But I am so glad that they worked out for you and tasted great! I think they do too! Thank you for sharing! XOXO
Lorie says
I have to make cookies for a baby shower and found this recipe. I really loved how easy they were and how they held their shape after baking. Mine also came out dry (also live in high altitude) I put a little sour cream in the dough along with a little orange extract and zest. They really came out awesome. Can’t wait to ice and decorate!
Jessica says
Thank you SO much for sharing the trick of using sour cream, orange extra and zest! That sounds delicious!!! I’m so glad you let us know. XO
TahoeBarb says
Just made these for Valentine’s Day and my family loved them! I did have to add some extra water- they were a little dry. Maybe because I live in a high altitude place (Lake Tahoe). King Arthur Flour has a nice Buttery Vanilla flavoring that I used along with almond extract and it was yummy!
Jessica says
Excellent! I’m glad they ended up turning out for you with the extra water!! That could be it! I’ve made them, along with others who live near me, and we haven’t had that problem. So that’s definitely something to look at! Thank you for letting me know!! XO
Alissa says
I love these cookies! This is my first time ever making sugar cookies. They really hold their shape! I’m going to try the emulsions next time for extra flavor. The batter was dry and crumbly at first, I think I over mixed it? I added a little but if milk and that really did the trick. Tomorrow,I tackle royal icing….. Have a wonderful day!
Jessica says
Awww yay! I’m so glad that they turned out for you at the end!! So so happy to hear that. Thank you for coming by and dropping a note!
Katie Soukup says
I found this dough needed to be chilled. I could not work with it at all until after I chilled it. The cookies were tasty and held up well to decorating.
Jessica says
Oh good, I’m so glad that they ended up working out for you. It’s good to know that you had to chill them to work with them too! I haven’t had that problem yet, but good to know that it helps if need be! Thank you!!
Mindy Thornlow says
Hi Jessica
I have just made this cookie dough but I found the dough really dry and hard to work with. I don’t use white sugar but tourmaline sugar.

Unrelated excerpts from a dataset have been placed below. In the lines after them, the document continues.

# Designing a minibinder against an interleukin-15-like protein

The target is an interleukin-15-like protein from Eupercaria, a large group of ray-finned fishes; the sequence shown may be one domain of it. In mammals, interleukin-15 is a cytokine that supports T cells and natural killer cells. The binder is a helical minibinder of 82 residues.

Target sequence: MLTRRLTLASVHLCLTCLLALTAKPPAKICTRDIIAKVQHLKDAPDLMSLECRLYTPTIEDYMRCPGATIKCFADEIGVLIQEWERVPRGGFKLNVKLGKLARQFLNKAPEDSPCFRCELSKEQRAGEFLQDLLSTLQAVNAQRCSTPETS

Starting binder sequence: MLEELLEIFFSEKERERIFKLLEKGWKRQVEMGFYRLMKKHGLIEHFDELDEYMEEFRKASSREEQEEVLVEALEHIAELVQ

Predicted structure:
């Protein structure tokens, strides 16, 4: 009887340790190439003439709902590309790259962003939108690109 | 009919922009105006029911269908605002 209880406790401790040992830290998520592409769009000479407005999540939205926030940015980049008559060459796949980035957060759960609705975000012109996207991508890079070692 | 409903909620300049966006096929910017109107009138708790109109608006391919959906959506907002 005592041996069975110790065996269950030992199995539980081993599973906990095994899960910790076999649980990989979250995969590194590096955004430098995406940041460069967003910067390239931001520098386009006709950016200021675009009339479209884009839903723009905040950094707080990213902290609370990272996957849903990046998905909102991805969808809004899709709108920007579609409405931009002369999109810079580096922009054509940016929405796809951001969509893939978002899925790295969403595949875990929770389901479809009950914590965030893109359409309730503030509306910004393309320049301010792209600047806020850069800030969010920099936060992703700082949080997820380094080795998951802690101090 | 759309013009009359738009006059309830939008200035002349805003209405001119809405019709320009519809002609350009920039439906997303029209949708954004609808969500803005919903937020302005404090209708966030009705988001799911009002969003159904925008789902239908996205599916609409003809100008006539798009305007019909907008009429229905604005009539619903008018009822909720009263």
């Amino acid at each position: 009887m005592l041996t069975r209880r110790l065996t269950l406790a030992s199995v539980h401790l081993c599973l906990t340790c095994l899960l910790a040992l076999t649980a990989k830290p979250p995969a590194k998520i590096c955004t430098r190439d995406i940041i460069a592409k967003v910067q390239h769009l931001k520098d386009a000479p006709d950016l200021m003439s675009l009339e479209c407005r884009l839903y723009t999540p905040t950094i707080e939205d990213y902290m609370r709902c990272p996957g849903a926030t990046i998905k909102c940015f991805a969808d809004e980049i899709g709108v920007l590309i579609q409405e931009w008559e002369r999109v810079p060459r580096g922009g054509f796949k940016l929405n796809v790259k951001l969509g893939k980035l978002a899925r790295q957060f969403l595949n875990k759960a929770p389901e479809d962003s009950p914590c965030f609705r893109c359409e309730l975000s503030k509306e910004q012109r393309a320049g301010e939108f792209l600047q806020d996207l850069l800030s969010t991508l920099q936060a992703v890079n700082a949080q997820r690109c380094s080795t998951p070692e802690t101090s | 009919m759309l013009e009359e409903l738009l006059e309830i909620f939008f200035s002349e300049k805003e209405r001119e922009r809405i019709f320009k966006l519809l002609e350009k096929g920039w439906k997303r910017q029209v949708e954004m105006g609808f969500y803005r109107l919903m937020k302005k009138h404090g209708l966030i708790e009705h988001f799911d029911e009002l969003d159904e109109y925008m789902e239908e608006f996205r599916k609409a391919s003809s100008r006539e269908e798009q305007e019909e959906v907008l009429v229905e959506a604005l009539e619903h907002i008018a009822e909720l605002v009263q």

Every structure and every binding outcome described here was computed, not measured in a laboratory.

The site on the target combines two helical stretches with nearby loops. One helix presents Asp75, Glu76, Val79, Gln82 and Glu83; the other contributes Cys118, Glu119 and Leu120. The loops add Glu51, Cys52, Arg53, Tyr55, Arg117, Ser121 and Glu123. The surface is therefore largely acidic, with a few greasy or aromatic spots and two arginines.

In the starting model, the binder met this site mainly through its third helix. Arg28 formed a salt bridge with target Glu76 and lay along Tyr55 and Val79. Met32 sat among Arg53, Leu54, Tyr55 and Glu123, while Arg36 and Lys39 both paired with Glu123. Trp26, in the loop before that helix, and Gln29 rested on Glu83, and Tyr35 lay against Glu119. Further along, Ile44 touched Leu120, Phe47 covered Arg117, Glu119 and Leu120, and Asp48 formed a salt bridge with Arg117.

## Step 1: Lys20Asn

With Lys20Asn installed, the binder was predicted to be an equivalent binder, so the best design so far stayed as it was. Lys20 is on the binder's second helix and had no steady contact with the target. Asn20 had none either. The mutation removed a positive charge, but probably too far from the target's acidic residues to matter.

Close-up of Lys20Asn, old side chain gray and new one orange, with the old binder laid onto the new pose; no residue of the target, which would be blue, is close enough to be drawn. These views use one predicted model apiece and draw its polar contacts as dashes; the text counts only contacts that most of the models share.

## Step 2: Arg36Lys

Any suggestions on how to make it easier to work with.
I’m not a beginner in the baking area but this is my first from scratch sugar cookie….
Thanks in advance
Mindy
Jessica says
Hi Mindy! Thank you for dropping a comment! I’m sorry they turned out dry and hard to work with! I’m not sure what may have caused that. I’ve never used tourmaline sugar… but not sure if that would make a difference or not. I’ve made them multiple times, and they’ve turned out just fine, so I’m not sure what to suggest to change! But if I find out, I’ll be sure to let you know!
Terry Freeman says
I have to say that these cookies rolled out really well. However they didn’t brown around the edges and they don’t have much of a flavor. Not sure I’ll make again.
Jessica says
Aw well I’m sorry they didn’t turn out like you had hoped. Thanks for letting us know what you thought!
Jaqki Guerrero says
do you need almond extract
Jessica says
Hi Jaqki! I’m sure you can do without it… it just may not have the same flavor as it would with it. But I wouldn’t think it would mess up the cookies from baking correctly!
Jaqki Guerrero says
Thank You! So yes it is February but the cookies came our great! Everyone loved them!
Jessica says
Yay!!! I’m so glad they did!! Thanks for letting me know! XO
Kerri says
Do I frost then before or after freezing?
Jessica says
Hi Kerri! I wouldn’t frost before freezing. I’ve never tried it… but afraid that it could sweat too bad during thawing! 🙂
tahnee says
Great, Now I have to try these….Lol! totally counts as “preparing meals for baby,” though right!? Can’t wait to test this out! does freezing the dough change anything about the texture?
Jessica says
Haha!!! You crack me up! You know, I haven’t frozen just the dough. I usually freeze them after I’ve already baked them! I hope that helps!